Part of what makes climate change so intractable for many people is that despite the storms and droughts we are experiencing, greater impacts will be felt in the future and the impacts are likely to be more severe outside of the temperate zones where most of us live. As people of faith, we must care about future generations and people in distant lands.

Deirdre Smith, the Strategic Partnership Coordinator for 350.org wrote a provocative essay in the aftermath of the Michael Brown decision. She challenged us with the title, “Why the Climate Movement must stand with Ferguson.” You can read her essay at http://350.org/how-racial-justice-is-integral-to-confronting-climate-crisis/. A lack of indictments in the Michael Brown and Eric Garner cases raises issues of fairness and equality—do those outside the African American communities become allies or do they see this as someone else’s problem? She explains:

Demonization and the illusion of the “other” allows mainstream US to feel unaffected and disconnected to the employment of unacceptable and institutionally supported militarized violence. If we hope to build anything together and employ our combined power we must deny that anyone is an “other”—denying this pervasive cultural norm isn’t easy but it’s a central challenge we face.
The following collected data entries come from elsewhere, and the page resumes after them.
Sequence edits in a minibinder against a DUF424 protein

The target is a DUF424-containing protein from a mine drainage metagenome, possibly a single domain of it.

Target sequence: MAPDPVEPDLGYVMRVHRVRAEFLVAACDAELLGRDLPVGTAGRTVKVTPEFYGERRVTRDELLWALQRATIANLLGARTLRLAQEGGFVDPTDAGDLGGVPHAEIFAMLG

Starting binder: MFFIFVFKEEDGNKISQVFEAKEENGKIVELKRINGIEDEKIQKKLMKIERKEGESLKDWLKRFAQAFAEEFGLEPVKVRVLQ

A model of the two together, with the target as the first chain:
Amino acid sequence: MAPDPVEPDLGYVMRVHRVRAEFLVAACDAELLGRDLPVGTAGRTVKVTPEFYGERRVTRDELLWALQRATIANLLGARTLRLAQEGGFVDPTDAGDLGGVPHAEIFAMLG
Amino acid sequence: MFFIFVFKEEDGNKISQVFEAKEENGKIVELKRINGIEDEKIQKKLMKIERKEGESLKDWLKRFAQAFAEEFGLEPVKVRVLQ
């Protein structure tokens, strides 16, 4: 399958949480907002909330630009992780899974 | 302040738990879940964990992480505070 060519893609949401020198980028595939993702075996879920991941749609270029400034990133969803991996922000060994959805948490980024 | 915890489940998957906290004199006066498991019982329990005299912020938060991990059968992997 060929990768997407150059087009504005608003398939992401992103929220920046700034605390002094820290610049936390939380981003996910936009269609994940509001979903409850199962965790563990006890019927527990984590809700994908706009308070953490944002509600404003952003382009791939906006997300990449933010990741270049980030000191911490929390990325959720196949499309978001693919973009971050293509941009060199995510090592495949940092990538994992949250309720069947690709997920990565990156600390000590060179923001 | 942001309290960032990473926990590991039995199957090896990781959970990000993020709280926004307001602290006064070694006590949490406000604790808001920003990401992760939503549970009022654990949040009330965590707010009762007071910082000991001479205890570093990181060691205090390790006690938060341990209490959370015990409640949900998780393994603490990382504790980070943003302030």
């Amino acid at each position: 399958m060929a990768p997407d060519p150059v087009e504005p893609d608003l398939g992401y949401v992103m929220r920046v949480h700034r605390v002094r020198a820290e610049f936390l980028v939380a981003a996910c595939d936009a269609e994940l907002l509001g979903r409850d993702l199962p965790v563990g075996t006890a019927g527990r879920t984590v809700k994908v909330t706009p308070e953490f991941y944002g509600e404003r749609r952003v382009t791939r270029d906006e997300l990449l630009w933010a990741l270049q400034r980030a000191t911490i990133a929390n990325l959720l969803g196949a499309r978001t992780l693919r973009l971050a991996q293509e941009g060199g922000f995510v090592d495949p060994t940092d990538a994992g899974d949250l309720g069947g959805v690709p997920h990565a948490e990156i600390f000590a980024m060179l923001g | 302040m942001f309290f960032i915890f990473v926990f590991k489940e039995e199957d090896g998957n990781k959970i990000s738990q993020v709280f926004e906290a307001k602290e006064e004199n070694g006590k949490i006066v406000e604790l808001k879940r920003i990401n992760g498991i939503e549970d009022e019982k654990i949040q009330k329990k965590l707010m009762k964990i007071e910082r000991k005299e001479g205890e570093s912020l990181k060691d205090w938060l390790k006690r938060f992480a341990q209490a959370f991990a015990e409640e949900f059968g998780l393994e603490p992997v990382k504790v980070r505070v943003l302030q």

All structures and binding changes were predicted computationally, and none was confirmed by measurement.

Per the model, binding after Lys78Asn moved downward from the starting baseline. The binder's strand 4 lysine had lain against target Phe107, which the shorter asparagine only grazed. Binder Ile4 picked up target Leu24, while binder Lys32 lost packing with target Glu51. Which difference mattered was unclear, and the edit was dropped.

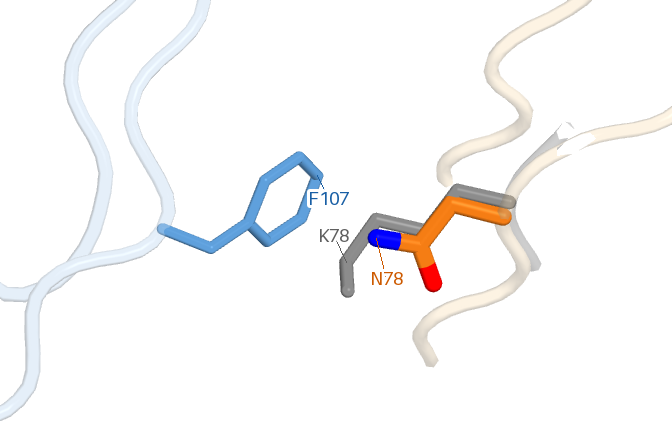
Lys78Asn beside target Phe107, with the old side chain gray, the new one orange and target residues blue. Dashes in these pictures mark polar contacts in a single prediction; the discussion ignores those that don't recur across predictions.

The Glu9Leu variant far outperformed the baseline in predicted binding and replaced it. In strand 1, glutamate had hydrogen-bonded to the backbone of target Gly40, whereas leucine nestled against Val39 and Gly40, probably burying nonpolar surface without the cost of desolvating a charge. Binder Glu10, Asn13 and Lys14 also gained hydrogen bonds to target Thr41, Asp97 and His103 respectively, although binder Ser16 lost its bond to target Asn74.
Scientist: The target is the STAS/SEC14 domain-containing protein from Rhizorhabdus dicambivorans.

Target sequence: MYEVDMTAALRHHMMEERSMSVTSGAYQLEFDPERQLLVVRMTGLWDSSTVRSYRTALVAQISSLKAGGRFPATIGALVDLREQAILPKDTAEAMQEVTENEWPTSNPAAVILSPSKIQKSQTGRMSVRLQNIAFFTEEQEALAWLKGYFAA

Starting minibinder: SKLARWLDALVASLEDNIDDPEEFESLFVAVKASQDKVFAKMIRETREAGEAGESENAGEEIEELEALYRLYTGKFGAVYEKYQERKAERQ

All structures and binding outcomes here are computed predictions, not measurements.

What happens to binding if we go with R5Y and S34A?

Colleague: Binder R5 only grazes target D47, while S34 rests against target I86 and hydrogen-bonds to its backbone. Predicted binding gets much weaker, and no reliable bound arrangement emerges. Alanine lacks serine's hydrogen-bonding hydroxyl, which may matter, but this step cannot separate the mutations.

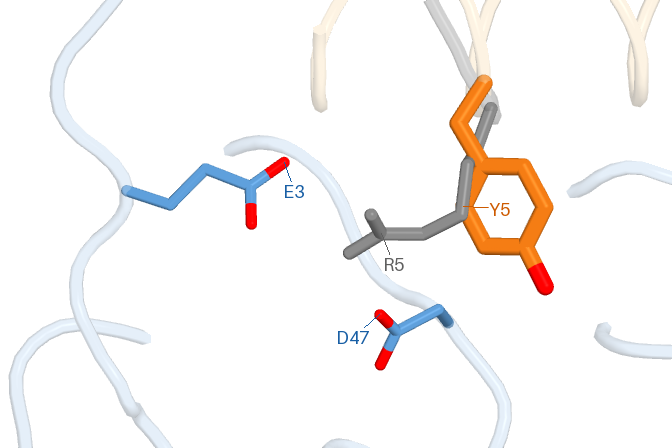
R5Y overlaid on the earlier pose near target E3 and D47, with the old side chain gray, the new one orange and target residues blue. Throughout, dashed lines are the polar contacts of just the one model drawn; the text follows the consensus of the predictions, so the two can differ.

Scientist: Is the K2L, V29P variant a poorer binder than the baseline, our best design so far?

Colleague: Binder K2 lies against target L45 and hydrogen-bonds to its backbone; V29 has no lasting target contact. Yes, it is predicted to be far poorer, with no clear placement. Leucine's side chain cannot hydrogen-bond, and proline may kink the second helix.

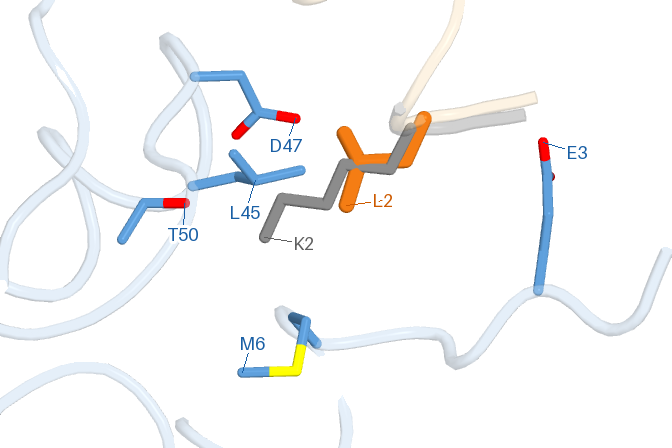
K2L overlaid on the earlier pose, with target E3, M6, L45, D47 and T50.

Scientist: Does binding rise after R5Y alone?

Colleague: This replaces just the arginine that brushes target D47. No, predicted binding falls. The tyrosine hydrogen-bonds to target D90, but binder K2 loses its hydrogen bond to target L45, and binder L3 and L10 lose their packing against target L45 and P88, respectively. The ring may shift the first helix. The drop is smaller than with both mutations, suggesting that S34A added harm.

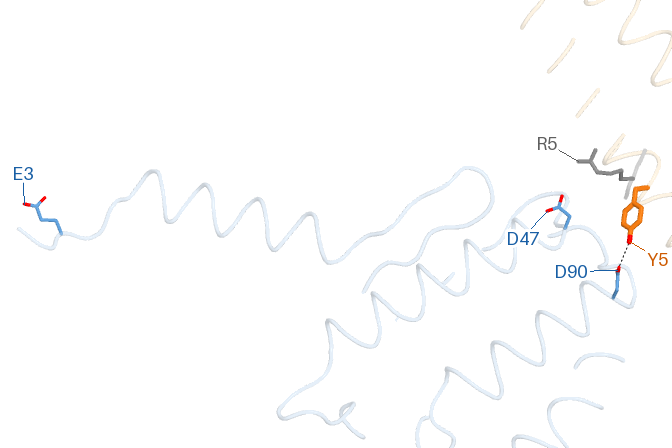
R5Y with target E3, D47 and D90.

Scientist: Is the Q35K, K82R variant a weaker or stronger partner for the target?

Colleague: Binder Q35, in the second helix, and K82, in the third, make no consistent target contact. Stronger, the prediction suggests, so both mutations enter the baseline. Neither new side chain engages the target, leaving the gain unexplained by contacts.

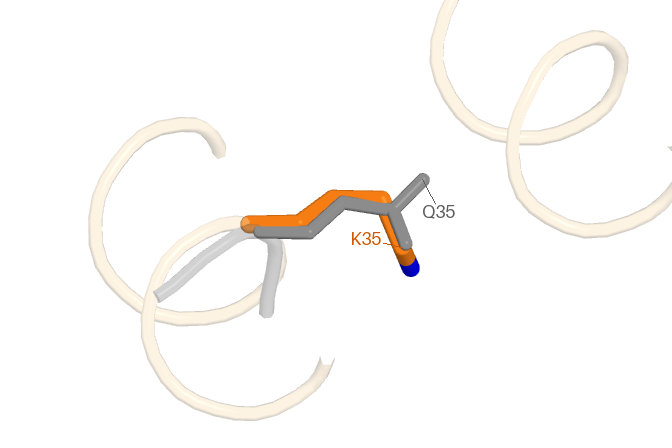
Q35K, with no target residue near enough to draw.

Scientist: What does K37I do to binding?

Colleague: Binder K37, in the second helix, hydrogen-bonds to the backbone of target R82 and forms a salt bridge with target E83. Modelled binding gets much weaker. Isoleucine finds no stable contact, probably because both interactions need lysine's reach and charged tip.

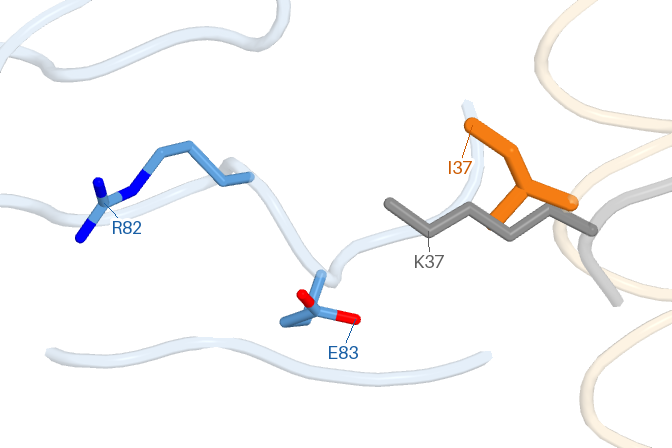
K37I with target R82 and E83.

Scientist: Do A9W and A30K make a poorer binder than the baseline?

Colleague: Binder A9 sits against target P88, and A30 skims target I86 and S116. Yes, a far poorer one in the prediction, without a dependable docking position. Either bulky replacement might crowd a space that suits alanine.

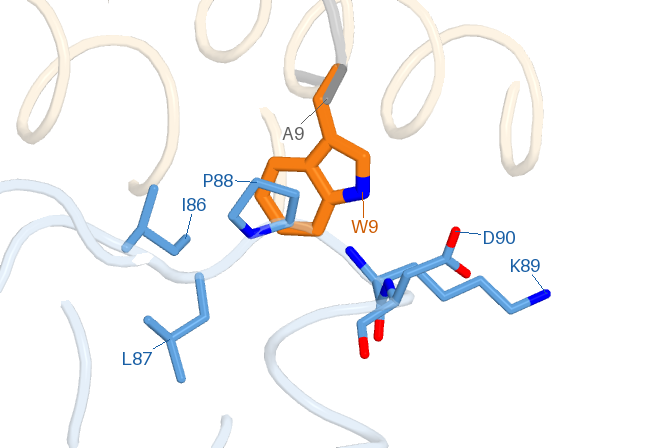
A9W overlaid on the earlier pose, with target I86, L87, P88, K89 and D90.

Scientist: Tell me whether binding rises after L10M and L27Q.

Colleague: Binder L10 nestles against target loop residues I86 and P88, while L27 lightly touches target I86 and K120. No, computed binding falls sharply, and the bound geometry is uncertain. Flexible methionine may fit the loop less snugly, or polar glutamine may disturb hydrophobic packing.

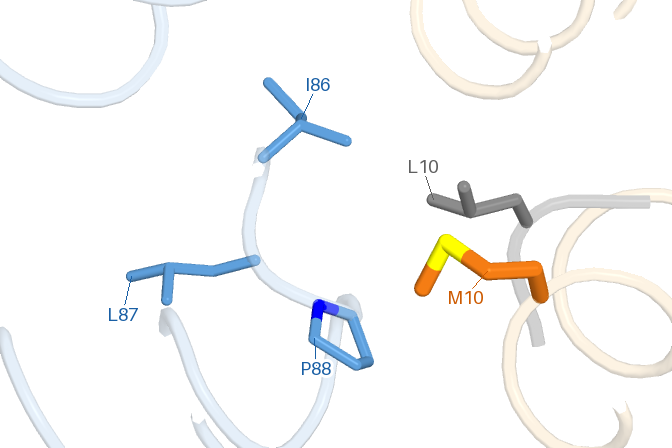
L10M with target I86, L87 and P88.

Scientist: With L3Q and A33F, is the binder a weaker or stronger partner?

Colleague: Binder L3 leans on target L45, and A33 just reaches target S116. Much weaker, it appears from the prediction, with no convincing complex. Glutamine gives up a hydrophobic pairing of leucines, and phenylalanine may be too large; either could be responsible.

I see breaking down the barrier of the “other” to be integral to both racial equality and climate change. We need to care about each other, whether our distance is measured in geography, time, race, or ethnicity, so that we can work together to create a fair and sustainable world. Deidre Smith says it better than I can:

Part of that work involves climate organizers acknowledging and understanding that our fight is not simply with the carbon in the sky, but with the powers on the ground … But solidarity and allyship is important in and of itself. The fossil fuel industry would love to see us siloed into believing that we can each win by ourselves on “single issues.” Now it’s time for the climate movement to show up—to to show that we will not stand for the “otherizing” of the black community here in America, or anyone else.

Whatever ethnicity you identify with and wherever you live, may we all find the courage and love to
embrace the “other” as we work together to create an equitable, caring, sustainable future.